Annual Reports/Continuing Review
Exempt protocols are not required to file continuing reviews on an annual basis but all protocols approved by expedited or full board review procedures are required to submit a continuing review report or termination. Mentor will automatically notify you of an impending report due date. Just go to the view protocol page and scroll down to the set of tabs at the bottom. The Annual Report tab is the first tab visible. Click on the Context Menu and select “Edit” and complete the resulting form.

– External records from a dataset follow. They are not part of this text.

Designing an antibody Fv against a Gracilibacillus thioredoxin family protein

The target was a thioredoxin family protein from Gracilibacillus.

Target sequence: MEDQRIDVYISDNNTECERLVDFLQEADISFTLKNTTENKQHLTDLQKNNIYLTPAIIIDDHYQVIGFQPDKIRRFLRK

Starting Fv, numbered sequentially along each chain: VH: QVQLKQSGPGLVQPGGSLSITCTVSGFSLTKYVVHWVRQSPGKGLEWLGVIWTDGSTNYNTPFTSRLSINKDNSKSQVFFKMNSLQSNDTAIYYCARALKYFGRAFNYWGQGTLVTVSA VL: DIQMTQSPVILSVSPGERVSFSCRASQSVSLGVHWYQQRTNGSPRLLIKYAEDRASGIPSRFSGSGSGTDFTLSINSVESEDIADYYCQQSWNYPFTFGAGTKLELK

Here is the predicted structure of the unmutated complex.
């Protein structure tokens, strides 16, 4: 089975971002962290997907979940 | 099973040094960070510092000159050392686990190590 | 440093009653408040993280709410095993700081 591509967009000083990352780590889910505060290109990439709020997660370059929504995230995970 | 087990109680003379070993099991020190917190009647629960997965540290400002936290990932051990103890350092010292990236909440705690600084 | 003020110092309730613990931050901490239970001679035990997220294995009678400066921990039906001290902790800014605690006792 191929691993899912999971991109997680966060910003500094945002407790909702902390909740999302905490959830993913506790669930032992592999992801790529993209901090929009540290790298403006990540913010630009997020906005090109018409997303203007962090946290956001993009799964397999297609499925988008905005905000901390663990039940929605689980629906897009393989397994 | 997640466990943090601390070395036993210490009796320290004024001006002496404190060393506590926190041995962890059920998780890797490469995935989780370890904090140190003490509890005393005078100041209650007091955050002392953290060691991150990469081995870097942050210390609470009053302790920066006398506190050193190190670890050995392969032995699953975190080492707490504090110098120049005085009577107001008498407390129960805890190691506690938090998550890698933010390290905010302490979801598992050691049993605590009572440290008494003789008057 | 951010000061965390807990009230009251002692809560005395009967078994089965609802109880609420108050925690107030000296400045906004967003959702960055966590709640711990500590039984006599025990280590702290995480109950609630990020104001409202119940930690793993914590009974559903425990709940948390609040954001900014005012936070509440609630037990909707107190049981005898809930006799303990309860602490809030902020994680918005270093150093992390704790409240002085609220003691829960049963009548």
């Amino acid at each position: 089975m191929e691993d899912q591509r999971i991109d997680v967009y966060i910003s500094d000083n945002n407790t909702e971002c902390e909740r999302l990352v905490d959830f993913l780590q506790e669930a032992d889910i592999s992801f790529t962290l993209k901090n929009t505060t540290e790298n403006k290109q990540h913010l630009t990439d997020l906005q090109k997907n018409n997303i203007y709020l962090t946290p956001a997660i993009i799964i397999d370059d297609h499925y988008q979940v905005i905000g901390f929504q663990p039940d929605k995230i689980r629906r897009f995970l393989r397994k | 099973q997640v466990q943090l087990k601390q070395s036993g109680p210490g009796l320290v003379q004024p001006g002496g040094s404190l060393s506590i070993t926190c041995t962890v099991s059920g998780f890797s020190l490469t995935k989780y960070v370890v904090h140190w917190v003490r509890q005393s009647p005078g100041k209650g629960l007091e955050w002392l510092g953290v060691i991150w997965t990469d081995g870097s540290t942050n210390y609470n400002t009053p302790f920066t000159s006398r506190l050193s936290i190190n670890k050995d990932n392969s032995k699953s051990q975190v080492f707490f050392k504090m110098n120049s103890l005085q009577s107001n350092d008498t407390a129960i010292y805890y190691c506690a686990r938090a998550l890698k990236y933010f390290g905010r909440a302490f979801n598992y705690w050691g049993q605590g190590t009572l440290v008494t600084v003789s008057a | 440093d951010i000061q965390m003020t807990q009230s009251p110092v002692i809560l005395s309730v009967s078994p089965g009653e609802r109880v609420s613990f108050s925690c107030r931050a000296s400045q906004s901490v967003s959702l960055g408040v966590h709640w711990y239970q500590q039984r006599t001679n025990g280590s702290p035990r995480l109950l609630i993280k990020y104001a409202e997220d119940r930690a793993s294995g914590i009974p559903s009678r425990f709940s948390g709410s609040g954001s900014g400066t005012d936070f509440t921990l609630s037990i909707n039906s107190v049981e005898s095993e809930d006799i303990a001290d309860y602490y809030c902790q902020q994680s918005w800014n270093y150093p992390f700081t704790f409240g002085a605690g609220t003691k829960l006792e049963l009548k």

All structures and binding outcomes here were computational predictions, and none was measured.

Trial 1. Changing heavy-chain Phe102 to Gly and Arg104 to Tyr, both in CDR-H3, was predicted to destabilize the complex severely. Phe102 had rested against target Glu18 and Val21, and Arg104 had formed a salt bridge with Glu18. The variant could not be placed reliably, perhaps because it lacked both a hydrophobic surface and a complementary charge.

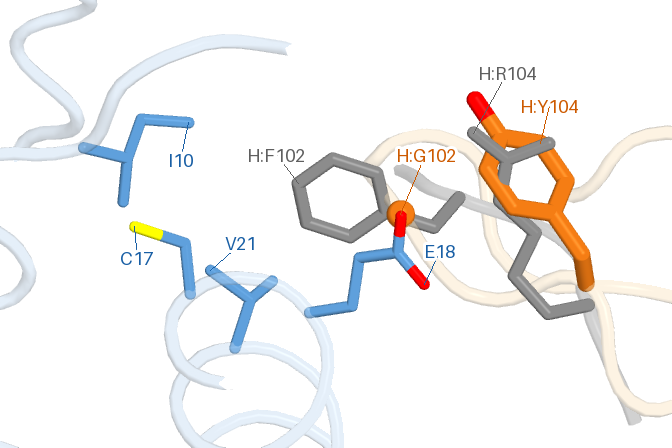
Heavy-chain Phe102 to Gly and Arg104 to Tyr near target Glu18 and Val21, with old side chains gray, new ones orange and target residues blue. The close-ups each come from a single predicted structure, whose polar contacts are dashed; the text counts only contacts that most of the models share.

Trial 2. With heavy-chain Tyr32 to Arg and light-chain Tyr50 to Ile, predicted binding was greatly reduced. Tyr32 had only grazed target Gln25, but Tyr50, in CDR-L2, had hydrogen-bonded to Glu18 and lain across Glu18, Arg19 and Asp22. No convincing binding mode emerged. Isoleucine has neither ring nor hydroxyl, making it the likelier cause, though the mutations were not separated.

In the event that a human subject is harmed as a result of participation in your project, it is necessary that you immediately inform the IRB. Go to the view protocol page and click on the Adverse Events tab. There is a button there to upload a description of the event. You should include in your summary your judgment of whether the harm to the subject was a result of their participation in the project or incidental to it. You should also indicate if you think that the event warrants any changes to your protocol or consent form. If so, you should then submit a protocol amendment. It is best to talk with the IRB chair before submitting your amendment.
Mentor and CITI Sign-In Information
Students, with CITI certification, may only submit classroom research and/or capstone projects with a faculty sponsor who has up-to-date CITI training credentials. If you are planning on having students conduct human subjects research, you must sign off and serve as a sponsor. Students no longer have the ability to submit protocols on their own.
Please make sure all CITI training is up-to-date.